In 1997, the company introduced the Genius EasyScroll (also sold as the Mouse Systems ProAgio), the first commercially produced mouse with a scroll wheel. The company held the American patents on scroll-wheel technology through to at least 2009.

KYE by 2010 had an OEM roster of Hewlett-Packard (later HP Inc.), Samsung, Acer, Asus, Best Buy, Foxconn, Microsoft, and Logitech. Microsoft was KYE's largest client in 2010, accounting for 30 percent of KYE's output; KYE built some of Microsoft's Xbox controllers and webcams from their factory in Dongguan.

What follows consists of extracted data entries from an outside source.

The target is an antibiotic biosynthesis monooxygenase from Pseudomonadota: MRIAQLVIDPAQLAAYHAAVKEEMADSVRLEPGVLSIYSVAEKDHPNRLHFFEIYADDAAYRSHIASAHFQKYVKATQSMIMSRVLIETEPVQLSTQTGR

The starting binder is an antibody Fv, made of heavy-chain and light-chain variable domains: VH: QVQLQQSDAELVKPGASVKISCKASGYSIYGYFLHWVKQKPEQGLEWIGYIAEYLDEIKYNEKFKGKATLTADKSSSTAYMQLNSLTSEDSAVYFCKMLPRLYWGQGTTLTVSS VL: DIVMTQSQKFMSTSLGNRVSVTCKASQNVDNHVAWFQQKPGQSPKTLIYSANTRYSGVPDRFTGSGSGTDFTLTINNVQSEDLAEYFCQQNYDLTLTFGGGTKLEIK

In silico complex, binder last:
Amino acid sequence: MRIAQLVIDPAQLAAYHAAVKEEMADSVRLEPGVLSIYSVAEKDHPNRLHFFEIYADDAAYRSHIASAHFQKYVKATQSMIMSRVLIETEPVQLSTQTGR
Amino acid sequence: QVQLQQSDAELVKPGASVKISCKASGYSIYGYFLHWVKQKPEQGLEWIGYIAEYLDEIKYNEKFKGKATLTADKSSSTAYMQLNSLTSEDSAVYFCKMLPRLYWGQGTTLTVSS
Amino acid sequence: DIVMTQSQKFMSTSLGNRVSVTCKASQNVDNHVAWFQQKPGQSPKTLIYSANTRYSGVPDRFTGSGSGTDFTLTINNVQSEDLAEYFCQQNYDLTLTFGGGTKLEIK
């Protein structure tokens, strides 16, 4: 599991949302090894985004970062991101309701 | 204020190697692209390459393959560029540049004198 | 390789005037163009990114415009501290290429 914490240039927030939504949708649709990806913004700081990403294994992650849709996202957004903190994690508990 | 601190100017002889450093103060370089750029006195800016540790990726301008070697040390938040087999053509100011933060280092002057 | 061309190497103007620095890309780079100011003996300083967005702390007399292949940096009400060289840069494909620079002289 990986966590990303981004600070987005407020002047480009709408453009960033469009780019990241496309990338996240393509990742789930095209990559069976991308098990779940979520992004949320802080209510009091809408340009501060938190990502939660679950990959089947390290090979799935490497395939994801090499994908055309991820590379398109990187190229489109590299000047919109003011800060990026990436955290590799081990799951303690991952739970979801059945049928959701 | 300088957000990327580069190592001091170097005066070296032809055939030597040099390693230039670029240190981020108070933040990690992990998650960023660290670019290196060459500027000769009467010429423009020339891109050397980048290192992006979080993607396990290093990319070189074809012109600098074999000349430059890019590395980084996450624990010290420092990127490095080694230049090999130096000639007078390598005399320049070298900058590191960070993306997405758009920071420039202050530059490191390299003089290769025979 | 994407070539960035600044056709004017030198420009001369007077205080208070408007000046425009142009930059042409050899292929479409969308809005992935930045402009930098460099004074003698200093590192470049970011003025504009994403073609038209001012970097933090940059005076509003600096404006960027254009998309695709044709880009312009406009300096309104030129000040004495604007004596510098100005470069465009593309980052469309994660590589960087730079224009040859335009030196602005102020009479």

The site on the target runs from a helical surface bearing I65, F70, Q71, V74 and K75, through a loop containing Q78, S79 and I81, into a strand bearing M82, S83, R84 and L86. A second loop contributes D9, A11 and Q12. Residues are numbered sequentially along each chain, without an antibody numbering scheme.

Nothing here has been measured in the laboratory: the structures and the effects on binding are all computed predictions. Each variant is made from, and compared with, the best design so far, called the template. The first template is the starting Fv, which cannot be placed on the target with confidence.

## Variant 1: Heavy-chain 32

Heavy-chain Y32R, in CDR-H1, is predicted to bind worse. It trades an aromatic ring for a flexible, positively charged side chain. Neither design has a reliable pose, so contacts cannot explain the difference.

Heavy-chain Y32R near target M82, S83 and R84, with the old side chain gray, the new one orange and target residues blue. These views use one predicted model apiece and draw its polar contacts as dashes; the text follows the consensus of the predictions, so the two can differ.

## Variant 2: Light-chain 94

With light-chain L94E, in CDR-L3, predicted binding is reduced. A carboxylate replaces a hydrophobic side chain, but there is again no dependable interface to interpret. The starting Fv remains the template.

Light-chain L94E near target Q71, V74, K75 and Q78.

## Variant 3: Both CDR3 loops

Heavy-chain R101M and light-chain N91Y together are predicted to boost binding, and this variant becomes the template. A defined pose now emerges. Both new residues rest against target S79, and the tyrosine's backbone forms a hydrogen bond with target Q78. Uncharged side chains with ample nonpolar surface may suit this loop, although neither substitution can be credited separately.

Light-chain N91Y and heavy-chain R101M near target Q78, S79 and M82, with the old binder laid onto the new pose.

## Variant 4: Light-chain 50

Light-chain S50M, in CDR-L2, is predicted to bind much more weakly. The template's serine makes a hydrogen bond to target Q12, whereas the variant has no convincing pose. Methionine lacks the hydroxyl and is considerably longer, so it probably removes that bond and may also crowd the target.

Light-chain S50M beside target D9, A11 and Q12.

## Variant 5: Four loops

An April 2010 report by the National Labor Committee wrote of sweatshop-like conditions at the Dongguan factory, which had been recruiting 16- to 18-year-old women for summer jobs. According to the NCL's report, the students worked 15-hour shifts, six or seven days a week, and during breaks rested in cramped dormitories. Pay for the students was set to 65¢ per hour, with a 13¢ deduction for cafeteria services. A single line of 20 to 30 employees had to complete 2,000 Microsoft mice in 12 hours, with management raising the production goal after each shift. The NLC report wrote that the factory was crowded, with nearly 1,000 sharing a roughly 11,025 square foot room, and that workers were prohibited from conversing, listening to music, or using the bathroom outside of breaks. Following the report, Microsoft stated that they had begun taking "appropriate remedial measures in regard to any findings of vendor misconduct", in accordance with their code of conduct for vendors. KYE Systems responded that they set their wages commensurate with Chinese labor regulations and called the report "a one-sided story without offering us a chance to explain". Chinese government officials on April 19, 2010, cited KYE with failing to register nearly 326 workers between the ages of 16 and 18 and imposing excessive amounts of overtime—280 collective hours a week, over the allotted 196. Officials forced KYE to rectify the cited complaints within two weeks.

Between 2008 and 2012, KYE's revenue share in computer peripherals dropped from 69 percent in 2008 to 43 percent, while its revenue share in optical imaging and consumer electronics both grew, from 12 percent and 17 percent respectively in 2008 to roughly a quarter each in 2012. In the third quarter of 2013, the company reported an operating income of NT$64 million.